- _WORK ORDER_:
Leaving out the pictures, output each record exactly as it stands.

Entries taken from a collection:
%%

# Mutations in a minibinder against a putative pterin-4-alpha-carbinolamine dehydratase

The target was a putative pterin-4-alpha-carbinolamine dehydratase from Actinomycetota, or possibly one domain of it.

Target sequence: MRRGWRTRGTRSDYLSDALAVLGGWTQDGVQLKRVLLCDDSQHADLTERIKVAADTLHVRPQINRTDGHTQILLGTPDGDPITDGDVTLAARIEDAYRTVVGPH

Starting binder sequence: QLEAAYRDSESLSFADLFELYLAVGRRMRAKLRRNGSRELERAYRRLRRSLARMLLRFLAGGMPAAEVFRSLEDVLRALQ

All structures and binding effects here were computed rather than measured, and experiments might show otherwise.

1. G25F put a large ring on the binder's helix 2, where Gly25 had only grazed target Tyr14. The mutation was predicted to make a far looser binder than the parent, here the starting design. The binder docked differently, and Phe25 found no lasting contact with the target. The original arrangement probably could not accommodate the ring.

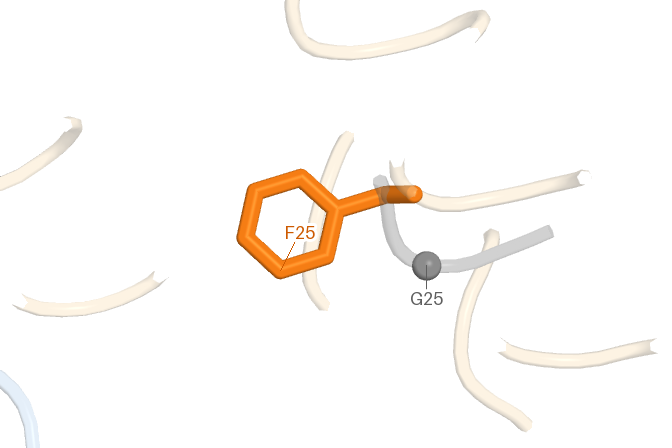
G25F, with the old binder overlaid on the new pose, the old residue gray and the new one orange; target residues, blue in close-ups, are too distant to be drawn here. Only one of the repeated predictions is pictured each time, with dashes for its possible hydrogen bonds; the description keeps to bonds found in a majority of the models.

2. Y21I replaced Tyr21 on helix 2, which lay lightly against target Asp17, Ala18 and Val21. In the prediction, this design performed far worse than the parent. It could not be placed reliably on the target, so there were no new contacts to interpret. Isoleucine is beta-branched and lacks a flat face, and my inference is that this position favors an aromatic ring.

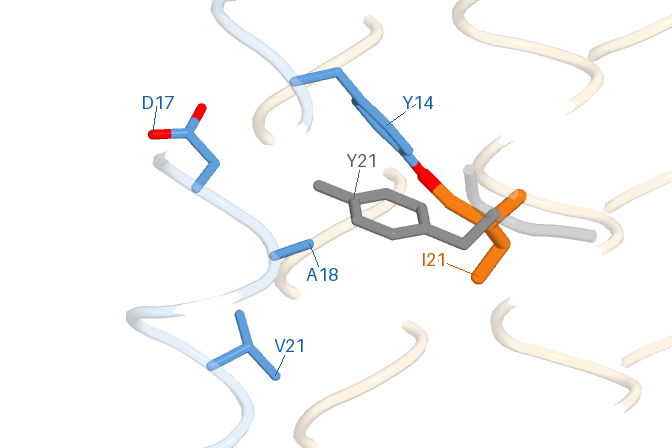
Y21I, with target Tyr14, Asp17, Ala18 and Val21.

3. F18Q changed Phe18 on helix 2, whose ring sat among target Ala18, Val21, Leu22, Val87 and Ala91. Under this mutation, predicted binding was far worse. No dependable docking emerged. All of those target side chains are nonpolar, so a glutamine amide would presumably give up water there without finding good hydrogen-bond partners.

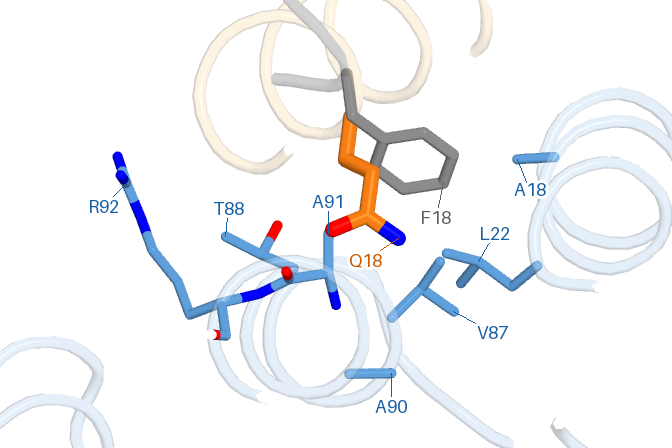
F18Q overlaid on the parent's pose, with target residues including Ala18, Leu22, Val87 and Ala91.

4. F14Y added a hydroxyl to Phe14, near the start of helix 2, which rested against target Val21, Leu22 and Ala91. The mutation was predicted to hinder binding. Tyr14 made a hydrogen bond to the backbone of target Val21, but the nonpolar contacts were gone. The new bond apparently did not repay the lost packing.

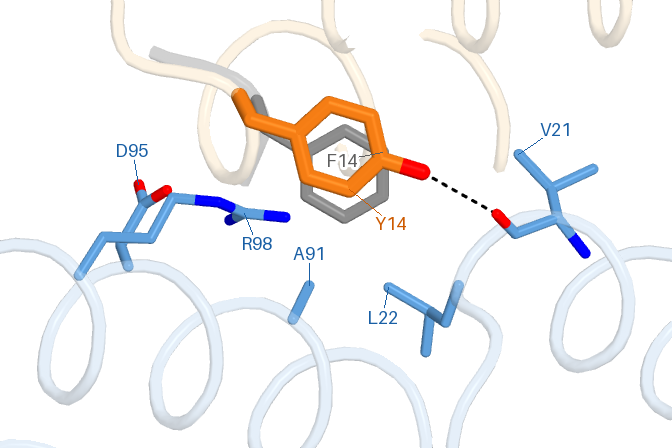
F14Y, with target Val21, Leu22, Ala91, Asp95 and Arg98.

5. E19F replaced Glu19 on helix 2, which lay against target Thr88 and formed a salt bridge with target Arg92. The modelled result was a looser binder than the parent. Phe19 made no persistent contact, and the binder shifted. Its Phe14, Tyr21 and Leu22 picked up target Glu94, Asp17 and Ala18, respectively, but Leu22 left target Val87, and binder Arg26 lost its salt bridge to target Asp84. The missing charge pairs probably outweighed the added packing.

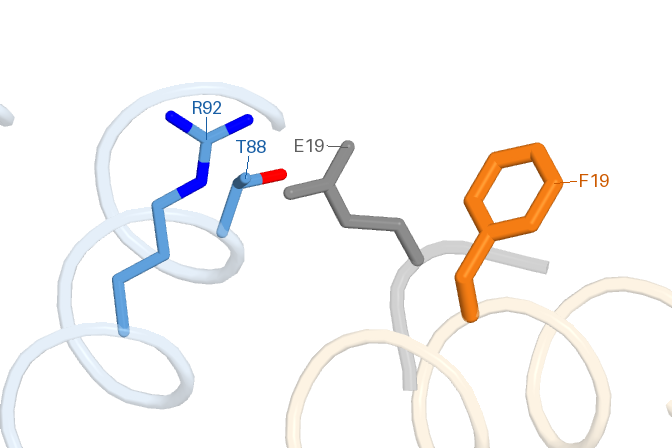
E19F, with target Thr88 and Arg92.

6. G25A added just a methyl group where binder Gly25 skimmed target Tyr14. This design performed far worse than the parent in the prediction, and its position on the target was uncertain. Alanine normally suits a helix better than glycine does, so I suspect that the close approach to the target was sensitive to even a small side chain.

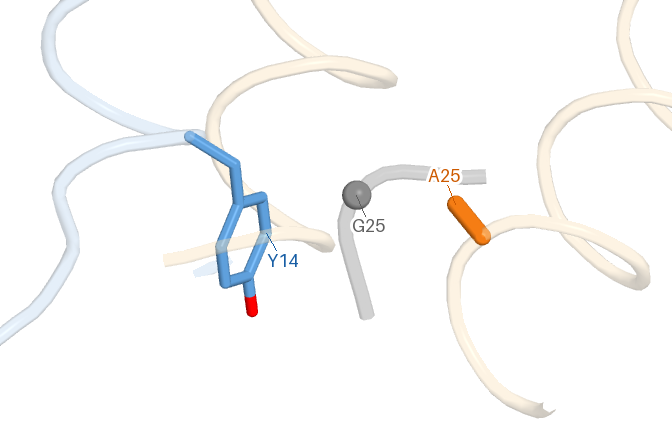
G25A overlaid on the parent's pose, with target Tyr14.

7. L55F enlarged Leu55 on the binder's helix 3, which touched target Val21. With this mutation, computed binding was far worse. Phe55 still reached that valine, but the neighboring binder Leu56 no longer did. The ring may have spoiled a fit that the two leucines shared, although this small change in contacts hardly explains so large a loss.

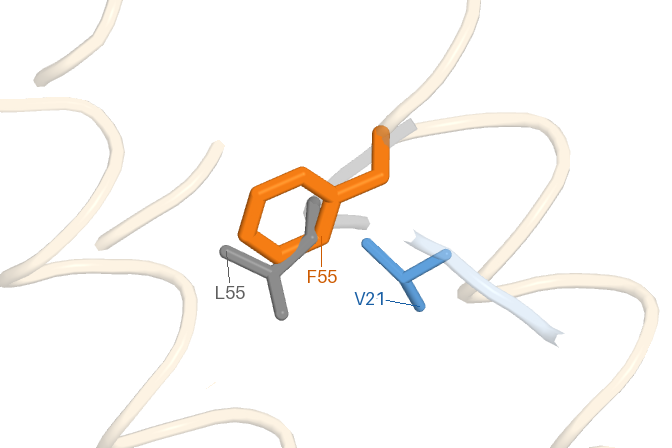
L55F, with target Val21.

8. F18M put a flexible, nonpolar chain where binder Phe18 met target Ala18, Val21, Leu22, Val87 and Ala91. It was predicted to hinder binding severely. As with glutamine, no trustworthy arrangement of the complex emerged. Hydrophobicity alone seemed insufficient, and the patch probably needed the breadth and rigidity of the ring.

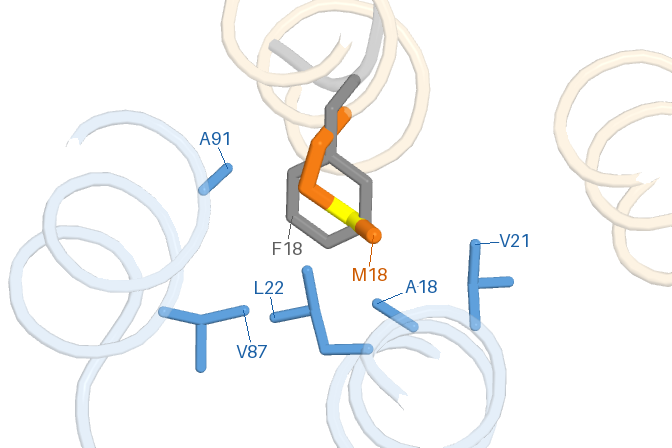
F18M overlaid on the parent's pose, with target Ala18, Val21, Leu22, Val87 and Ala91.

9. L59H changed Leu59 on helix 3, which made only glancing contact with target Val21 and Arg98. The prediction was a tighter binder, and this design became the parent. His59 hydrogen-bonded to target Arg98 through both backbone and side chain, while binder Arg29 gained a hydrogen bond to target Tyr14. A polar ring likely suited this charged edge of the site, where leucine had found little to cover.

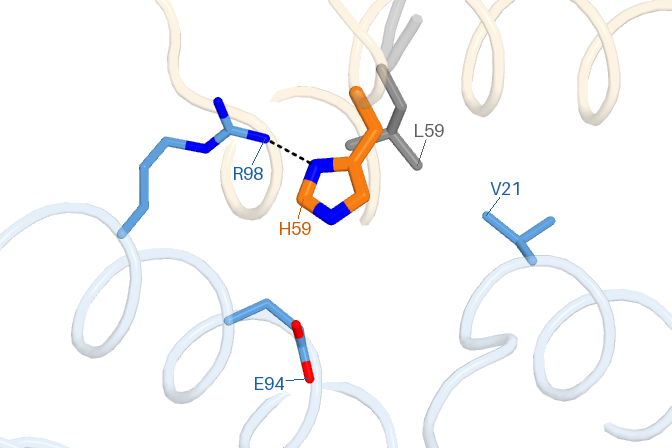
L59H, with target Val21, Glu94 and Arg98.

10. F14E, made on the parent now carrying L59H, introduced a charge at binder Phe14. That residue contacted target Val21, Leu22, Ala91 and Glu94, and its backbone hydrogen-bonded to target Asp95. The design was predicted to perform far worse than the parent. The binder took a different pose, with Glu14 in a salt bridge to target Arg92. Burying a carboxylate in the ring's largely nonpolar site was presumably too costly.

%%

- _RESPONSE FOR THIS EXERCISE_:
# Mutations in a minibinder against a putative pterin-4-alpha-carbinolamine dehydratase

The target was a putative pterin-4-alpha-carbinolamine dehydratase from Actinomycetota, or possibly one domain of it.

Target sequence: MRRGWRTRGTRSDYLSDALAVLGGWTQDGVQLKRVLLCDDSQHADLTERIKVAADTLHVRPQINRTDGHTQILLGTPDGDPITDGDVTLAARIEDAYRTVVGPH

Starting binder sequence: QLEAAYRDSESLSFADLFELYLAVGRRMRAKLRRNGSRELERAYRRLRRSLARMLLRFLAGGMPAAEVFRSLEDVLRALQ

All structures and binding effects here were computed rather than measured, and experiments might show otherwise.

1. G25F put a large ring on the binder's helix 2, where Gly25 had only grazed target Tyr14. The mutation was predicted to make a far looser binder than the parent, here the starting design. The binder docked differently, and Phe25 found no lasting contact with the target. The original arrangement probably could not accommodate the ring.

G25F, with the old binder overlaid on the new pose, the old residue gray and the new one orange; target residues, blue in close-ups, are too distant to be drawn here. Only one of the repeated predictions is pictured each time, with dashes for its possible hydrogen bonds; the description keeps to bonds found in a majority of the models.

2. Y21I replaced Tyr21 on helix 2, which lay lightly against target Asp17, Ala18 and Val21. In the prediction, this design performed far worse than the parent. It could not be placed reliably on the target, so there were no new contacts to interpret. Isoleucine is beta-branched and lacks a flat face, and my inference is that this position favors an aromatic ring.

Y21I, with target Tyr14, Asp17, Ala18 and Val21.

3. F18Q changed Phe18 on helix 2, whose ring sat among target Ala18, Val21, Leu22, Val87 and Ala91. Under this mutation, predicted binding was far worse. No dependable docking emerged. All of those target side chains are nonpolar, so a glutamine amide would presumably give up water there without finding good hydrogen-bond partners.

F18Q overlaid on the parent's pose, with target residues including Ala18, Leu22, Val87 and Ala91.

4. F14Y added a hydroxyl to Phe14, near the start of helix 2, which rested against target Val21, Leu22 and Ala91. The mutation was predicted to hinder binding. Tyr14 made a hydrogen bond to the backbone of target Val21, but the nonpolar contacts were gone. The new bond apparently did not repay the lost packing.

F14Y, with target Val21, Leu22, Ala91, Asp95 and Arg98.

5. E19F replaced Glu19 on helix 2, which lay against target Thr88 and formed a salt bridge with target Arg92. The modelled result was a looser binder than the parent. Phe19 made no persistent contact, and the binder shifted. Its Phe14, Tyr21 and Leu22 picked up target Glu94, Asp17 and Ala18, respectively, but Leu22 left target Val87, and binder Arg26 lost its salt bridge to target Asp84. The missing charge pairs probably outweighed the added packing.

E19F, with target Thr88 and Arg92.

6. G25A added just a methyl group where binder Gly25 skimmed target Tyr14. This design performed far worse than the parent in the prediction, and its position on the target was uncertain. Alanine normally suits a helix better than glycine does, so I suspect that the close approach to the target was sensitive to even a small side chain.

G25A overlaid on the parent's pose, with target Tyr14.

7. L55F enlarged Leu55 on the binder's helix 3, which touched target Val21. With this mutation, computed binding was far worse. Phe55 still reached that valine, but the neighboring binder Leu56 no longer did. The ring may have spoiled a fit that the two leucines shared, although this small change in contacts hardly explains so large a loss.

L55F, with target Val21.

8. F18M put a flexible, nonpolar chain where binder Phe18 met target Ala18, Val21, Leu22, Val87 and Ala91. It was predicted to hinder binding severely. As with glutamine, no trustworthy arrangement of the complex emerged. Hydrophobicity alone seemed insufficient, and the patch probably needed the breadth and rigidity of the ring.

F18M overlaid on the parent's pose, with target Ala18, Val21, Leu22, Val87 and Ala91.

9. L59H changed Leu59 on helix 3, which made only glancing contact with target Val21 and Arg98. The prediction was a tighter binder, and this design became the parent. His59 hydrogen-bonded to target Arg98 through both backbone and side chain, while binder Arg29 gained a hydrogen bond to target Tyr14. A polar ring likely suited this charged edge of the site, where leucine had found little to cover.

L59H, with target Val21, Glu94 and Arg98.

10. F14E, made on the parent now carrying L59H, introduced a charge at binder Phe14. That residue contacted target Val21, Leu22, Ala91 and Glu94, and its backbone hydrogen-bonded to target Asp95. The design was predicted to perform far worse than the parent. The binder took a different pose, with Glu14 in a salt bridge to target Arg92. Burying a carboxylate in the ring's largely nonpolar site was presumably too costly.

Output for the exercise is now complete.